We conducted an epidemiologic investigation at the beginning of a nosocomial outbreak of severe acute respiratory syndrome (SARS) to clarify the dynamics of SARS transmission, the magnitude of the SARS outbreak, and the impact of the outbreak on the community.
We identified all potential cases of nosocomially acquired SARS, linked them to the most likely infection source, and described the hospital containment measures.
A 2,300-bed medical center in Kaohsiung, Taiwan.
A total of 55 cases of SARS were identified, and 227 hospital workers were quarantined. The index patient and neighboring patients were isolated. A chest physician team reviewed medical charts and chest radiographs and monitored the development of SARS in patients staying in the ward. The presence of underlying lung disease and immunocompromise in some patients made the diagnosis of SARS difficult. Some cases of SARS were diagnosed after the patients had died. Medical personnel were infected only if they cared for patients with unrecognized SARS, and caretakers played important roles in transmission of SARS to family members. As the number of cases of nosocomial SARS increased, the hospital closed the affected ward and expedited construction of negative-pressure rooms on other vacated floors for patient cohorting, and the last case in the hospital was identified 1 week later.
Timely recognition of SARS is extremely important. However, given the limitations of SARS testing, possible loss of epidemic links, and the nonspecific clinical presentations in hospitalized patients, it is very important to establish cohorts of persons with low, medium, and high likelihoods of SARS acquisition. Rapid closure of affected wards may minimize the impact on hospital operations. Establishment of hospitals dedicated to appropriate treatment of patients with SARS might minimize the impact of the disease in future epidemics.
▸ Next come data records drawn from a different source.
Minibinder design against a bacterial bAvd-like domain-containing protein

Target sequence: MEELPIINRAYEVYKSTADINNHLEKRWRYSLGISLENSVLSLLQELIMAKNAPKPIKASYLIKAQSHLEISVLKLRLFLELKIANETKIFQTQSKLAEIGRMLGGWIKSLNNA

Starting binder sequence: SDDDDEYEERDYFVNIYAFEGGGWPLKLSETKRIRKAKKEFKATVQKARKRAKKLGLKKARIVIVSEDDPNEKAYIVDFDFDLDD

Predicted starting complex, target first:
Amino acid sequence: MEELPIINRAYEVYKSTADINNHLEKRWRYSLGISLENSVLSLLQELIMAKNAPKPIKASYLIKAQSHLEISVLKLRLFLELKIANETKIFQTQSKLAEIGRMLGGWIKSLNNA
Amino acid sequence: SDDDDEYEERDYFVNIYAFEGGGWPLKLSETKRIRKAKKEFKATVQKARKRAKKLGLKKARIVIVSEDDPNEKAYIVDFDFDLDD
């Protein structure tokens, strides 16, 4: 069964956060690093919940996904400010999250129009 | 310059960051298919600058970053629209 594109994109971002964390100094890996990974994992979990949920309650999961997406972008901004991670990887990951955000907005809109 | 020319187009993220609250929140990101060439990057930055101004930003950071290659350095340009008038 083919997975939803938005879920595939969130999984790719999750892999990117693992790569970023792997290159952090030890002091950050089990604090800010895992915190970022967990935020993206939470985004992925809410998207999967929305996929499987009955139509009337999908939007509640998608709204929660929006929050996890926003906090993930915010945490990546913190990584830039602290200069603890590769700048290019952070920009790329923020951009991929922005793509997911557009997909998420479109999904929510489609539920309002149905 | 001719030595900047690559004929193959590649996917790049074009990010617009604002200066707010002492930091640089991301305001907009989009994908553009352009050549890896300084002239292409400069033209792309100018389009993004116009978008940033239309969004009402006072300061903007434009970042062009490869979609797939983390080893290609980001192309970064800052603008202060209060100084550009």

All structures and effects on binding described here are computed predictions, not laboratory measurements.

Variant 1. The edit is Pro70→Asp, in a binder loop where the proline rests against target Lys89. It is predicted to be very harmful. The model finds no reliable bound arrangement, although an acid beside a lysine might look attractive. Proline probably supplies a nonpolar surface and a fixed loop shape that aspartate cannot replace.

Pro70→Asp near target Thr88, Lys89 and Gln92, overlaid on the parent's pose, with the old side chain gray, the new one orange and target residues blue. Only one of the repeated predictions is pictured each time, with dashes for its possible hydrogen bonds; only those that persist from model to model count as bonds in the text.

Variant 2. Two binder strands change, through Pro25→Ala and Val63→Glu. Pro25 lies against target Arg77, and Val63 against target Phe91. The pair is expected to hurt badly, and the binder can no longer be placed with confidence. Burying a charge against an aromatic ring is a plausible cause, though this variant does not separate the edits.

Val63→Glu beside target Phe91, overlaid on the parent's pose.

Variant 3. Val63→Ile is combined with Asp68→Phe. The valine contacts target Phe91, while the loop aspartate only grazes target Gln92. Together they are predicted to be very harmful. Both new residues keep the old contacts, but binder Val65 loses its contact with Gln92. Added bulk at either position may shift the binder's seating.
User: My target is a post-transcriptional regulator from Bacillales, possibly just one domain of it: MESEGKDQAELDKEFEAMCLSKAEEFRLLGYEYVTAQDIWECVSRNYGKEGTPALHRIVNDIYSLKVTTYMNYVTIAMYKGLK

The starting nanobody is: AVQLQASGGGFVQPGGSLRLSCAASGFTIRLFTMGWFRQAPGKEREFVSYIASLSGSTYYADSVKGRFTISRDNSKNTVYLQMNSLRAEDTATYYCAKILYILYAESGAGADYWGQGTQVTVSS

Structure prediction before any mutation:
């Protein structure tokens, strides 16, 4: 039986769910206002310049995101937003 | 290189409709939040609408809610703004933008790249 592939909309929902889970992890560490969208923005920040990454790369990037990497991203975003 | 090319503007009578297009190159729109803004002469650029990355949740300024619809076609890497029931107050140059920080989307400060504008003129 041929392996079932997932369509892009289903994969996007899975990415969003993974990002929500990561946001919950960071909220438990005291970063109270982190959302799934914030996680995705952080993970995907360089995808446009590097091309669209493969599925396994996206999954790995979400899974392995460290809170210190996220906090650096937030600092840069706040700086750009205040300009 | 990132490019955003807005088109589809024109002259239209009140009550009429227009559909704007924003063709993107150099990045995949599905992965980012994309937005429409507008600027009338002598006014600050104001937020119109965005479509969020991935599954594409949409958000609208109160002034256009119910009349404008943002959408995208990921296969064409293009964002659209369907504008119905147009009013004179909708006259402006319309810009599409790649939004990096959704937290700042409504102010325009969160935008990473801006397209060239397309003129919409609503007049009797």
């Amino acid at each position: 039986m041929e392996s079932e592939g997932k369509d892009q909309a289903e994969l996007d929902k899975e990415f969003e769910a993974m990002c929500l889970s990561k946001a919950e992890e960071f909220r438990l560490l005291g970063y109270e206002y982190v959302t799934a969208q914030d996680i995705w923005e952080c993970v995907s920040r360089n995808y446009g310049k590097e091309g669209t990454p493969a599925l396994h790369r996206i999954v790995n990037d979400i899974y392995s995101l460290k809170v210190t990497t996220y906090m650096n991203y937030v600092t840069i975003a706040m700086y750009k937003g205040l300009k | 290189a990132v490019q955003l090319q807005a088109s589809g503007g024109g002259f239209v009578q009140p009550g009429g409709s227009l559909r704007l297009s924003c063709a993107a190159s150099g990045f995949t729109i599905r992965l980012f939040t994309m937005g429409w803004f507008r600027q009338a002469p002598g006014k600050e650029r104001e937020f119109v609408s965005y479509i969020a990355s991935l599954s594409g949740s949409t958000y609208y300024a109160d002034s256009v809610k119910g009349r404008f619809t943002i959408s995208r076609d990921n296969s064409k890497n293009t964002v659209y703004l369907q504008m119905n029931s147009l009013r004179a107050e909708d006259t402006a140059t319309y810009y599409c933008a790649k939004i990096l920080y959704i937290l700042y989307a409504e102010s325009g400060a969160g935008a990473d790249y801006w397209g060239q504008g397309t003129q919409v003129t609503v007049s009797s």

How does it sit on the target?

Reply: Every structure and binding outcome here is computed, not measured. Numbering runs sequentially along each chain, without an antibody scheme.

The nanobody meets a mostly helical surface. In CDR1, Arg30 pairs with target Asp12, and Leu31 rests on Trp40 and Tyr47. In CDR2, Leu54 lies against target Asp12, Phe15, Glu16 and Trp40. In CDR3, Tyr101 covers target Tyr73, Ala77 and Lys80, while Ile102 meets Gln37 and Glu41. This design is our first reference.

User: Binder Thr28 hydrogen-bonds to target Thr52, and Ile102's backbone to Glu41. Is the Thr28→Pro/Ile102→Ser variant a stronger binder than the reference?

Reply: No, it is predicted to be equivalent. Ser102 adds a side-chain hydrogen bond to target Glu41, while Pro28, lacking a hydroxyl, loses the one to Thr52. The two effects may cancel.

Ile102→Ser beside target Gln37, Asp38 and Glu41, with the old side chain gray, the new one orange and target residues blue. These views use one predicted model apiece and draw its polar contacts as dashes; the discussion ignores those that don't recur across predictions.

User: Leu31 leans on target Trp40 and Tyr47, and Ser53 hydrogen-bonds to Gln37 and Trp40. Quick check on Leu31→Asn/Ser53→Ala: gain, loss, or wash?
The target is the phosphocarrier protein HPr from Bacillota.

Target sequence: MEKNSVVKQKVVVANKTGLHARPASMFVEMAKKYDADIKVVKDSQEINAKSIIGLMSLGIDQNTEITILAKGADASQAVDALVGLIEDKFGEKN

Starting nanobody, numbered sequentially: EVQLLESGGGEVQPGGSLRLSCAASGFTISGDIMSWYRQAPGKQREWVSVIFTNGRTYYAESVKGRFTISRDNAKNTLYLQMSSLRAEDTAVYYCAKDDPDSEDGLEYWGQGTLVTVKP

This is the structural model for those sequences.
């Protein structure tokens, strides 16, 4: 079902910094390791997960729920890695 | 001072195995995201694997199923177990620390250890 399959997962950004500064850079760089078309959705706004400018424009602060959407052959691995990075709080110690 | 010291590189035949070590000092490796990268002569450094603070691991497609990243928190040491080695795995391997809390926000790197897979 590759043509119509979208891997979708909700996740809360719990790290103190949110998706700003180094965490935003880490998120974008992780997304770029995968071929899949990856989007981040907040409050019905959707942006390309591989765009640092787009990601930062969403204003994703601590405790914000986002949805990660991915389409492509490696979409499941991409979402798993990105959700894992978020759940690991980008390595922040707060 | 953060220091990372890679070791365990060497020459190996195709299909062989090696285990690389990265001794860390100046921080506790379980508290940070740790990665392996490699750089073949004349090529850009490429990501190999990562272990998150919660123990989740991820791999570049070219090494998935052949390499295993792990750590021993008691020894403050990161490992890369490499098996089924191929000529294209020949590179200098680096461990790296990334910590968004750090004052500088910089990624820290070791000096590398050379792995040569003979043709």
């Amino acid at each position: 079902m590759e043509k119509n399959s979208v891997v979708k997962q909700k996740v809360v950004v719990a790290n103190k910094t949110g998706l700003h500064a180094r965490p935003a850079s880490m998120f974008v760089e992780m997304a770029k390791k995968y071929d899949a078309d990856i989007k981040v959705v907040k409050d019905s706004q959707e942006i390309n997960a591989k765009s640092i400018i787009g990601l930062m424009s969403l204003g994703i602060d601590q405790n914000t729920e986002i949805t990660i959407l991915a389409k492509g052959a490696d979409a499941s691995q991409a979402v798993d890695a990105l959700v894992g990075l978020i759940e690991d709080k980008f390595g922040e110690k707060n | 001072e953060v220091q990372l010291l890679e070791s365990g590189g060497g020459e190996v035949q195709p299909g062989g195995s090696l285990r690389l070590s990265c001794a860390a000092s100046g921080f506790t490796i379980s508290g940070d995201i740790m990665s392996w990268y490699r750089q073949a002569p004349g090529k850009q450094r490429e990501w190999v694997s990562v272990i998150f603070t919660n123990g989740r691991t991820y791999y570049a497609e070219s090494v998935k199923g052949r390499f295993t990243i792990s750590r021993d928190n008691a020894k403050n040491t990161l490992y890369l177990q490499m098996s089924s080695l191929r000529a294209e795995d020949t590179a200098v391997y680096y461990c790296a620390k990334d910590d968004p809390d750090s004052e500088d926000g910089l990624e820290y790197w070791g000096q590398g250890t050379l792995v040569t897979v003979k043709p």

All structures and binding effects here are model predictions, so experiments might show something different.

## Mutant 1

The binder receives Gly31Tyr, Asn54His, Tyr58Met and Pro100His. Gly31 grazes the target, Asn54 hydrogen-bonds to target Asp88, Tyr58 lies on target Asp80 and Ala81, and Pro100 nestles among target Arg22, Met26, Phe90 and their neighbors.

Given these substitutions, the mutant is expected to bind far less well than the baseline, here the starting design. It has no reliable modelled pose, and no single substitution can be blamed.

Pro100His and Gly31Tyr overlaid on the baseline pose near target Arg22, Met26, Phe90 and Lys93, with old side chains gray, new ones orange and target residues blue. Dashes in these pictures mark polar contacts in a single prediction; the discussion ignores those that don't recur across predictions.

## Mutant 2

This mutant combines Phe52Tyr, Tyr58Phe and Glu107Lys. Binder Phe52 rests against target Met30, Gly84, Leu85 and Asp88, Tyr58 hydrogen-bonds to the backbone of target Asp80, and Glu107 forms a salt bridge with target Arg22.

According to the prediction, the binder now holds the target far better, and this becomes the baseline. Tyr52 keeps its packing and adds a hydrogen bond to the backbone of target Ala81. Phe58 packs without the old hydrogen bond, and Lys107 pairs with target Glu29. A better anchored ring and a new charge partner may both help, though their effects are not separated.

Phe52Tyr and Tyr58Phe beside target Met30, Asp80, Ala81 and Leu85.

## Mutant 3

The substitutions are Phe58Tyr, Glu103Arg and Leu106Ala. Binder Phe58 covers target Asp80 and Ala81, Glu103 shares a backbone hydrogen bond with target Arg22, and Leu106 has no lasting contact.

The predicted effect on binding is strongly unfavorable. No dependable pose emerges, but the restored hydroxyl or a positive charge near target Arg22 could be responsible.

在严重急性呼吸综合征(SARS)医院内暴发初期开展流行病学调查,以阐明SARS传播动态、SARS暴发规模及该暴发给社区带来的影响。
确定所有医院获得性SARS的潜在病例,将其与最可能的感染源建立联系,并描述医院的防控措施。
台湾高雄一家拥有2300张床位的医疗中心。
共确定55例SARS病例,227名医院工作人员被隔离。首例患者及相邻患者被隔离。一个胸科医师团队查阅病历和胸部X光片,并监测病房内患者SARS的病情发展。部分患者存在基础肺部疾病和免疫功能低下,这使得SARS诊断困难。部分SARS病例在患者死亡后才得以确诊。只有在医护人员护理未被识别出SARS的患者时才会被感染,护理人员在SARS传播给家庭成员方面发挥了重要作用。随着医院内SARS病例数增加,医院关闭了受影响的病房,并加快在其他腾空楼层建造负压病房以进行患者分组,1周后医院发现了最后1例病例。
及时识别SARS极其重要。然而,鉴于SARS检测的局限性、可能的疫情联系缺失以及住院患者非特异性临床表现,建立SARS感染可能性低、中、高的人群队列非常重要。迅速关闭受影响病房可将对医院运营的影响降至最低。建立专门用于适当治疗SARS患者的医院可能会将该病在未来疫情中的影响降至最低。